# Prompt
Each line below with the word "nanobody" needs to be copied.
(Beginning of Records for this task)
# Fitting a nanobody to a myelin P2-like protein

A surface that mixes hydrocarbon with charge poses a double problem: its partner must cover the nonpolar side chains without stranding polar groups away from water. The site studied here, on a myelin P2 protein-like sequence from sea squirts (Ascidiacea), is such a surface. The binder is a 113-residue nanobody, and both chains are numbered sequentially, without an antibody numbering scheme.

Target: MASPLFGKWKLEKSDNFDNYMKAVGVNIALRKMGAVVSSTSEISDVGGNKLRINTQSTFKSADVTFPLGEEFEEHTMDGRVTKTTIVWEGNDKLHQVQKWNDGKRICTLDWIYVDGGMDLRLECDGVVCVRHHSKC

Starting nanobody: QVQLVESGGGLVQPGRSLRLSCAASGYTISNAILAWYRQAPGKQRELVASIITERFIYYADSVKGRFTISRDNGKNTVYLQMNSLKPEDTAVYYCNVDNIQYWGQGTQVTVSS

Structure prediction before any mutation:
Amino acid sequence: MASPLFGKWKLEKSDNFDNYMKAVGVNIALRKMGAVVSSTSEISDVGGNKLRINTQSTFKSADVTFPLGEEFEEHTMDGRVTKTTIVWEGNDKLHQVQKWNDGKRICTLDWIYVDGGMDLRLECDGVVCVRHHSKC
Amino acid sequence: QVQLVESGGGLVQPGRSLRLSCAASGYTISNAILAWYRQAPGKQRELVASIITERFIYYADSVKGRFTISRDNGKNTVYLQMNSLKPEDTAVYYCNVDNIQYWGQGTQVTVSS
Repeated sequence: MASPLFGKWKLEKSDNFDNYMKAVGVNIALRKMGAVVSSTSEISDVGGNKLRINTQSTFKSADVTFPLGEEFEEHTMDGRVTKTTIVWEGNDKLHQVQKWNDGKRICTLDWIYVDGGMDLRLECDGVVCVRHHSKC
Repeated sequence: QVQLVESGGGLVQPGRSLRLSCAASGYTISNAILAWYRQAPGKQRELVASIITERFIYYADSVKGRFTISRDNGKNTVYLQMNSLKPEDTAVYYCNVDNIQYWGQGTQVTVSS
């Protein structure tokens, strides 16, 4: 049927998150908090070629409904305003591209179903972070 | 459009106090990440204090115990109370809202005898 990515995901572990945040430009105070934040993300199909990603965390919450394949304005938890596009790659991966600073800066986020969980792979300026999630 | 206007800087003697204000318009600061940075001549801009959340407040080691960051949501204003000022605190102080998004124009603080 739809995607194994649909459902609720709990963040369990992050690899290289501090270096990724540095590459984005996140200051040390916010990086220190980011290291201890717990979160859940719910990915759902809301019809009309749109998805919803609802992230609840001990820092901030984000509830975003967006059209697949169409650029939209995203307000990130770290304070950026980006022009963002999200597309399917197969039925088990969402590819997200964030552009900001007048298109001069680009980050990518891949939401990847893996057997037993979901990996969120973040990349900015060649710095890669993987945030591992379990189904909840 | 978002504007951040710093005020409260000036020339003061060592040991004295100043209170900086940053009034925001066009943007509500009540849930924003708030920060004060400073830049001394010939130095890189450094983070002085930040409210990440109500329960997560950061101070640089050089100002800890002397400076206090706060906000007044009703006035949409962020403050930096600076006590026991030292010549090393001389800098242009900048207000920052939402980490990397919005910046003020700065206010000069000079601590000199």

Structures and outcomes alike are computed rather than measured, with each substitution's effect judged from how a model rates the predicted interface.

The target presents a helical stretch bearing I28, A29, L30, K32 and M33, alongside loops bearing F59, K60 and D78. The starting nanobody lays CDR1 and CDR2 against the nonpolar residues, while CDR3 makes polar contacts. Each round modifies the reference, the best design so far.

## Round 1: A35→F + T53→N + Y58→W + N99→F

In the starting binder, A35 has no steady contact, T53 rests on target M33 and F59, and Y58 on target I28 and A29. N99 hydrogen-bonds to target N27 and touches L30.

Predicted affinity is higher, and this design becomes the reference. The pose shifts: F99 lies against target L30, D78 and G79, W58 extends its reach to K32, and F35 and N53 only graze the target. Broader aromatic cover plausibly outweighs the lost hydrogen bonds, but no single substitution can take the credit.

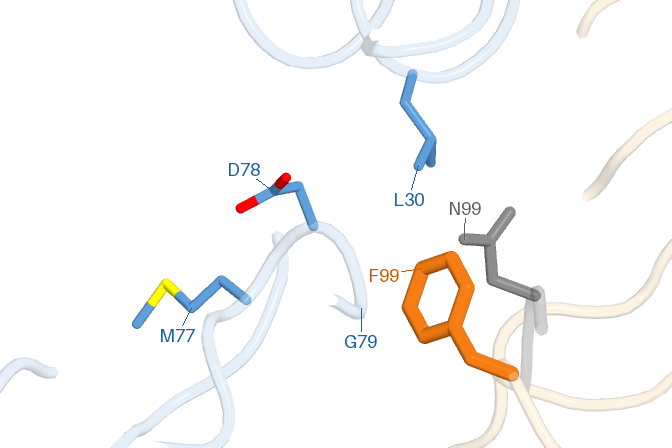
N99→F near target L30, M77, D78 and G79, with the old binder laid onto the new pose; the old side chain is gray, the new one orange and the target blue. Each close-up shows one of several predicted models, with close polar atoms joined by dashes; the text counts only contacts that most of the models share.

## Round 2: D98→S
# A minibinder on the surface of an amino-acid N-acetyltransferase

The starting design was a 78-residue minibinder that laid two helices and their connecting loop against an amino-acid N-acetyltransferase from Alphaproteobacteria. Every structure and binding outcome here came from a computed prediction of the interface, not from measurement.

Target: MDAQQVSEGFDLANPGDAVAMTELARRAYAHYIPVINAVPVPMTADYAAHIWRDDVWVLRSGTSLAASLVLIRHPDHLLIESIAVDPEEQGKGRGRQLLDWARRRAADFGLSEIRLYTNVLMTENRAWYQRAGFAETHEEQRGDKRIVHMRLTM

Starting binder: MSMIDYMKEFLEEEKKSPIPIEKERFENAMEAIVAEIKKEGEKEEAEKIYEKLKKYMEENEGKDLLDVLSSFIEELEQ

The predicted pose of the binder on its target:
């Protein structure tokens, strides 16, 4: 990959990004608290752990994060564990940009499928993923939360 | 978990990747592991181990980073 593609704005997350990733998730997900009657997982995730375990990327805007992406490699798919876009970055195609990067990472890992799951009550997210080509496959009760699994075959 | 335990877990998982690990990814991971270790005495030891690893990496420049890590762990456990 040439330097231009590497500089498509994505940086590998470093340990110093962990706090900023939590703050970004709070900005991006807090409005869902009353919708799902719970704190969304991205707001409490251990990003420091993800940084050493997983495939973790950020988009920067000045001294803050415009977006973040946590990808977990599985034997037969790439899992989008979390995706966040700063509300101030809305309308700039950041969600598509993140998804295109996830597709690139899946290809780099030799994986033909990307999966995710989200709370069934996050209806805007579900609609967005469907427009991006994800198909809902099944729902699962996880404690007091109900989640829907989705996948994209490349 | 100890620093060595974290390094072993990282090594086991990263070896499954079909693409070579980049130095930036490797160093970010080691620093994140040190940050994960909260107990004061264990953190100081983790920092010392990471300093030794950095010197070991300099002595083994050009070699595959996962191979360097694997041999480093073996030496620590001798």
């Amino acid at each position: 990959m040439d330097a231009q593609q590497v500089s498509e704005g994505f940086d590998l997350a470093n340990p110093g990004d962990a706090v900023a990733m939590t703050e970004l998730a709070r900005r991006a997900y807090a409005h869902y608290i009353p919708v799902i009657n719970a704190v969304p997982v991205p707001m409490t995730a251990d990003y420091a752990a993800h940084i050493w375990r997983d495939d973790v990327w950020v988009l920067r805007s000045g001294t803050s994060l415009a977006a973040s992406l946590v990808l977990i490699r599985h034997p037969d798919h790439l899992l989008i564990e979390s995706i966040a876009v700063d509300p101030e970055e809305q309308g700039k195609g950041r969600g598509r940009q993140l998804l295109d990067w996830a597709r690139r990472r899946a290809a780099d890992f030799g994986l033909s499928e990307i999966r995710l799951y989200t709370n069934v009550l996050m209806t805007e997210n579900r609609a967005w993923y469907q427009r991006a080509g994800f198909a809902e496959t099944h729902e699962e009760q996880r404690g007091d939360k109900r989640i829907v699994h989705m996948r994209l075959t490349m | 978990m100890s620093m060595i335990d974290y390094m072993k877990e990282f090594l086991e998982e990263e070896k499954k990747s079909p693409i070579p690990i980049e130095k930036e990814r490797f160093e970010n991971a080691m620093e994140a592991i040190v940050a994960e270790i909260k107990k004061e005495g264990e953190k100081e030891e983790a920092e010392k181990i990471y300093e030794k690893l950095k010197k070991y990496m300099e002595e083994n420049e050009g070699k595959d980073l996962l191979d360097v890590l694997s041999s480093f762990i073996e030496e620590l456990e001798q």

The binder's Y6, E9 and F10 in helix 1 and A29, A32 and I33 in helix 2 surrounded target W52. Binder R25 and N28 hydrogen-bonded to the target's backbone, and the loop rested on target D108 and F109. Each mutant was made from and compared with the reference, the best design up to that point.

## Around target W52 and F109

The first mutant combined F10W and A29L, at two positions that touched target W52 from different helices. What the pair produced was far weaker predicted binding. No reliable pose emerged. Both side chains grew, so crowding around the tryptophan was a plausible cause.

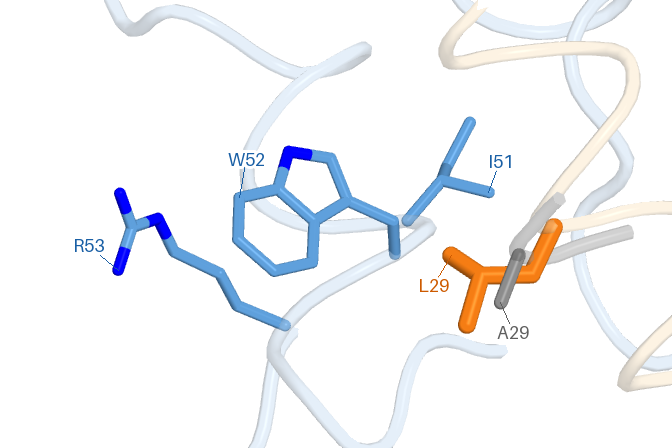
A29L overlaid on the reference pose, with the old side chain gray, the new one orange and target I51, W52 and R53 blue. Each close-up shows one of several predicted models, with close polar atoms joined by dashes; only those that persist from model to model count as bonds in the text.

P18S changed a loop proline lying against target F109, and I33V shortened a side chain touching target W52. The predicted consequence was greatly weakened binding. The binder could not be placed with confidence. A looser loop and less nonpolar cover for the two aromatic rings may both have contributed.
(End of Records for this task)
# Response for this exercise
# Fitting a nanobody to a myelin P2-like protein
A surface that mixes hydrocarbon with charge poses a double problem: its partner must cover the nonpolar side chains without stranding polar groups away from water. The site studied here, on a myelin P2 protein-like sequence from sea squirts (Ascidiacea), is such a surface. The binder is a 113-residue nanobody, and both chains are numbered sequentially, without an antibody numbering scheme.
Starting nanobody: QVQLVESGGGLVQPGRSLRLSCAASGYTISNAILAWYRQAPGKQRELVASIITERFIYYADSVKGRFTISRDNGKNTVYLQMNSLKPEDTAVYYCNVDNIQYWGQGTQVTVSS
The target presents a helical stretch bearing I28, A29, L30, K32 and M33, alongside loops bearing F59, K60 and D78. The starting nanobody lays CDR1 and CDR2 against the nonpolar residues, while CDR3 makes polar contacts. Each round modifies the reference, the best design so far.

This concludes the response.